Burlingame Library Foundation invite
Above, an invitation to Burlingame's library fundraiser ...
Image from wincountrygetaways.com
2004 Salinas library closure protest
... While in Salinas in 2004, readers protest "death of the libraries."
Photo from indymedia.org

On Saturday, May 3, the Burlingame Public Library Foundation hosted a lunch that was as much about building community as it was about raising funds.
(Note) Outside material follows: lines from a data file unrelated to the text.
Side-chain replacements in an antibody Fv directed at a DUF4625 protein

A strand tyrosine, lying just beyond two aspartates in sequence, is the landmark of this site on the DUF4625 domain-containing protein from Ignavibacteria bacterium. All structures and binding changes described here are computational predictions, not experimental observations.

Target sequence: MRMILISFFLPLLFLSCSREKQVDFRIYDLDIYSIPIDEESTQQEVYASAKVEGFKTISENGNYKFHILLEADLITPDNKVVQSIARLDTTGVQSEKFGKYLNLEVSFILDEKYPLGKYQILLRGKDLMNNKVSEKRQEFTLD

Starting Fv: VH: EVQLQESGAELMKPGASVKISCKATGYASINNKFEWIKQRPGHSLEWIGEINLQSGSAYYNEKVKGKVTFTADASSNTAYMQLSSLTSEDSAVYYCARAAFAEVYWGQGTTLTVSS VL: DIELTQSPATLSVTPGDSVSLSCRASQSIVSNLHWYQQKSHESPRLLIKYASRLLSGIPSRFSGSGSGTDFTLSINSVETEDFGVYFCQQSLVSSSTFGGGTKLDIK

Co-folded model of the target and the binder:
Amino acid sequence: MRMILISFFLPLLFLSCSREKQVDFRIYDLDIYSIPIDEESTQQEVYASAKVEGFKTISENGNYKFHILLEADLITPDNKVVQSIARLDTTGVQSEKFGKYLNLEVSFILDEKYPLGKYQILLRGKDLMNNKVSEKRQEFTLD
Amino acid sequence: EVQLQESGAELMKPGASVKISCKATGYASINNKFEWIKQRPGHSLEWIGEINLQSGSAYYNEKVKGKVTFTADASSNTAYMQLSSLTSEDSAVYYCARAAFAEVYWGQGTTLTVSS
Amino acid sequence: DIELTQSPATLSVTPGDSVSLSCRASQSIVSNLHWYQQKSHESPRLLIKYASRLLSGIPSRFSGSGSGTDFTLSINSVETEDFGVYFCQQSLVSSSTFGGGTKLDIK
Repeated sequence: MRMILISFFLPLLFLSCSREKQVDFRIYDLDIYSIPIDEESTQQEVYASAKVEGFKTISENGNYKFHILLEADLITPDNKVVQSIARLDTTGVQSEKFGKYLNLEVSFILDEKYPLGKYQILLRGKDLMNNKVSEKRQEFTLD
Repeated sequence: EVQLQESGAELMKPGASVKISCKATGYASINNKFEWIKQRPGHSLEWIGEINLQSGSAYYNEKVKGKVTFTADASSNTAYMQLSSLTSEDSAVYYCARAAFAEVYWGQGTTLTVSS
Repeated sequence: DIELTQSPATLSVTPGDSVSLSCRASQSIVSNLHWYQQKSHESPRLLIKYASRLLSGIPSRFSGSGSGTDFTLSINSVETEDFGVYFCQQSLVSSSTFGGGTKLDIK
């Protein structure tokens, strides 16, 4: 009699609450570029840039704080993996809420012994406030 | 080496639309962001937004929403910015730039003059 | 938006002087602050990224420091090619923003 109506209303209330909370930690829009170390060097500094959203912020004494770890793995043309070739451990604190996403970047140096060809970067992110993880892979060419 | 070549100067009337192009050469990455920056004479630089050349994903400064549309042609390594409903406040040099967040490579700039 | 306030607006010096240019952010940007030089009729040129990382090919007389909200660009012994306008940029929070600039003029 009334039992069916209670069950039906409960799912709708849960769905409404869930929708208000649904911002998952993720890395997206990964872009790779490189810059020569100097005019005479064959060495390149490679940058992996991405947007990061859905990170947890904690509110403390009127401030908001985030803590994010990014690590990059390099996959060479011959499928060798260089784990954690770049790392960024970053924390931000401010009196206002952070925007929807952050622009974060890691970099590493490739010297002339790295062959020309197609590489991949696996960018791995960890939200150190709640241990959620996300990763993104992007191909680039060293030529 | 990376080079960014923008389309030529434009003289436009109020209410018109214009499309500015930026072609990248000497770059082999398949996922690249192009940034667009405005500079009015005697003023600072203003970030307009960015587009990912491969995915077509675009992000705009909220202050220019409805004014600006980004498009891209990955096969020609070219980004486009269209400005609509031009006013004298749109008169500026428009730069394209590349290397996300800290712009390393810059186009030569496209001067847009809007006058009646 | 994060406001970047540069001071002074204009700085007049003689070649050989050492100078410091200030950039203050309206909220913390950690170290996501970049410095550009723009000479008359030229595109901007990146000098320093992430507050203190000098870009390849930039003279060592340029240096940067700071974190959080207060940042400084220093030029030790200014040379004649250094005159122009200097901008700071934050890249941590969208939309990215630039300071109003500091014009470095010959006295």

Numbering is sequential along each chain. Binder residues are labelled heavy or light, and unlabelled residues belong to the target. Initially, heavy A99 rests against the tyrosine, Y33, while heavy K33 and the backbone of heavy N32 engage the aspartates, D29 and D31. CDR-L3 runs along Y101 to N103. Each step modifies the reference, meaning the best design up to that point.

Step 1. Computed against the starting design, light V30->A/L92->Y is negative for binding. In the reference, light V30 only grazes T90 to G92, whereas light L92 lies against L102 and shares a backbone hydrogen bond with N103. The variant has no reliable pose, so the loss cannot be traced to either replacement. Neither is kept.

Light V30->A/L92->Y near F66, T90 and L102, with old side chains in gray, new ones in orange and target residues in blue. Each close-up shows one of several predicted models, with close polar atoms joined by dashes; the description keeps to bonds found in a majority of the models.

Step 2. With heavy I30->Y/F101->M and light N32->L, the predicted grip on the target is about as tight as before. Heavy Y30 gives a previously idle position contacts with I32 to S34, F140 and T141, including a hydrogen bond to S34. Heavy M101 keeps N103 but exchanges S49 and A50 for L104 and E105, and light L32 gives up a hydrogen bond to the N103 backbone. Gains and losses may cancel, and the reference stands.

As one of the organizers put it, the afternoon was an exercise in “friend-raising.”

Michael Krasny, the host of the San Francisco Bay Area public radio station KQED’s Forum program, talked about his new book, Off Mike: A Memoir of Talk Radio and Literary Life, published this year by Stanford University Press.

Michael shared his often hilarious experiences interviewing everyone from Bill Clinton to the Merry Pranksters’ Ken Kesey, detailing the journey that took him from host of a show called “Beyond the Hot Tub” in swinging 1970’s Marin (the county north of San Francisco best known for hot tubs, peacock feathers, and the self-actualization movement EST) to “Bay Area cultural institution,” as author Michael Chabon describes him.

Henry H. Neff, a teacher at the private San Francisco boys’ high school Stuart Hall, spoke about his experience writing The Tapestry, a series of young adult novels that our 10-year-old son, who’s anxiously awaiting the next installment, describes as “like Harry Potter, but even better.” Charming, funny, and articulate, Henry’s next book comes out this fall – news that our son was delighted to hear.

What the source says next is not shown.